Many people aren't prepared for the huge amount of work it takes to raise a puppy and are shocked when faced with the reality. You're not alone in feeling overwhelmed, but you do have a choice to make: either buckle down and do the work, or re-home him quickly, while he's still young. If he comes from a good breeder, your contract will state that you have to return him to the breeder if you decide not to keep him. If you don't have that type of contract, or if he comes from a less-than-stellar breeder who won't take him back, or if you bought him from a pet store, the best way to rehome him would be to contact your local Golden Retriever rescue and ask them to identify a good family for him. Whatever you do, don't sell him on Craiglist or via the classified ads. If you do that, there's a better than even chance that he'll end up as bait for a fighting dog ring, or in a laboratory somewhere. Find a rescue group and let them rehome him.
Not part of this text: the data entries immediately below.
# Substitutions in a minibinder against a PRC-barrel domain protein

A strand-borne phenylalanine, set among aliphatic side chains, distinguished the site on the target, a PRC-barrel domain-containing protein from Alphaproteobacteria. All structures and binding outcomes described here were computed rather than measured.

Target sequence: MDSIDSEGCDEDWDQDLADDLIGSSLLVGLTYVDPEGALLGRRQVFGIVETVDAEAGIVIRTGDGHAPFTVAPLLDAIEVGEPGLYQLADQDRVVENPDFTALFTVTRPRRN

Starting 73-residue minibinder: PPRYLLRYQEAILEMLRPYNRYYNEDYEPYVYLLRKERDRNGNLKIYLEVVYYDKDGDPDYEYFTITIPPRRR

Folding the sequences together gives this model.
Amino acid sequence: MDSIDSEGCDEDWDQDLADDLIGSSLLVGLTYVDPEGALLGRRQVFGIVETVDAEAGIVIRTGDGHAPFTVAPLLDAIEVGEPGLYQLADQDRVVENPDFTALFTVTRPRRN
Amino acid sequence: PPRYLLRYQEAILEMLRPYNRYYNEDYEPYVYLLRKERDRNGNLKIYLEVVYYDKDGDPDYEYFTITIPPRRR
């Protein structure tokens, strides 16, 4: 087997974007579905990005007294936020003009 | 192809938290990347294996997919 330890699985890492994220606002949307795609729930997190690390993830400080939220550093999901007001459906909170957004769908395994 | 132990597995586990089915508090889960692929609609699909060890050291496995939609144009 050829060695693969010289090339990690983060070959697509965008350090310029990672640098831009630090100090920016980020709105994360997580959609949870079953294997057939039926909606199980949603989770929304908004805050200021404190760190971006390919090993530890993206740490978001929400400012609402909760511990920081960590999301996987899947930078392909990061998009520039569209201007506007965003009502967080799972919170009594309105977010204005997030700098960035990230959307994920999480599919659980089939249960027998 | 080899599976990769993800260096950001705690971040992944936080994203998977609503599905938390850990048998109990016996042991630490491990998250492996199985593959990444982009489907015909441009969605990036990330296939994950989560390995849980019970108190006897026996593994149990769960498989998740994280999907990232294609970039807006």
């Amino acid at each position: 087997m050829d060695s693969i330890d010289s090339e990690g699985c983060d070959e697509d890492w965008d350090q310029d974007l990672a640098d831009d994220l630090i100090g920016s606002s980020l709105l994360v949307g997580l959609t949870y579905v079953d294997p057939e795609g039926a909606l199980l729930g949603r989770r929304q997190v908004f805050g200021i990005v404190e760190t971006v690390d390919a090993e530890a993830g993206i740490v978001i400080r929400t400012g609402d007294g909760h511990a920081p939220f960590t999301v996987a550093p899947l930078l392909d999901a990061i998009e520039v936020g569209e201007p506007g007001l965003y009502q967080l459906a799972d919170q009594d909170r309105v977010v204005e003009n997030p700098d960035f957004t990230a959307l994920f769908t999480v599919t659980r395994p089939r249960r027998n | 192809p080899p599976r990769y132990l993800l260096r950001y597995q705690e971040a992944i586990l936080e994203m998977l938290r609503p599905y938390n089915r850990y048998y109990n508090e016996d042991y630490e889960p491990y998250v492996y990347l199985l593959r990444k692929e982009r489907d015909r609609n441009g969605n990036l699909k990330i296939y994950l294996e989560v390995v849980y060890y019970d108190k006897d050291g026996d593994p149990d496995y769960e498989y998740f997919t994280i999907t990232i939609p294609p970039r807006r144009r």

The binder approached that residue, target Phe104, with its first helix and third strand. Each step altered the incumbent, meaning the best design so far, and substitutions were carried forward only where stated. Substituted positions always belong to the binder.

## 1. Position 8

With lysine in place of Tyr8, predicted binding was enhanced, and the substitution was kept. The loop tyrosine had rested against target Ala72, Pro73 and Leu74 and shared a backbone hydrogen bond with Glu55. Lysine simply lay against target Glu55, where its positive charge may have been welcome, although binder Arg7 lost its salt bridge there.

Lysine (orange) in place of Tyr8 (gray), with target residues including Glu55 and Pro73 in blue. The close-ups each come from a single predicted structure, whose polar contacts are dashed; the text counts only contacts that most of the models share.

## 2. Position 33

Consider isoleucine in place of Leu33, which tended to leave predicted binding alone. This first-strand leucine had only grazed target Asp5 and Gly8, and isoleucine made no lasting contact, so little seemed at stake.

And last, a dog is a lifelong commitment. Living with a dog in an apartment means taking him out several times a day, every single day, and making sure he gets plenty of exercise. A young adult Golden needs a minimum of an hour's exercise per day - not just walking on leash, but aerobic and mental exercise: training, running, retrieving tennis balls, etc. Or a sport like flyball, agility, scent detection and so on. Having a dog means missing out on after-work drinks with colleagues, or spontaneous weekend activities, because you have to go home and take the dog out. It means making lots of adjustments to your life to accommodate him (vacations, activities, etc.). It truly is a lifestyle choice.
You can do this. It absolutely does get better. But you have to want it.
I wish you good luck with your pup and I hope things work out for you, and for him.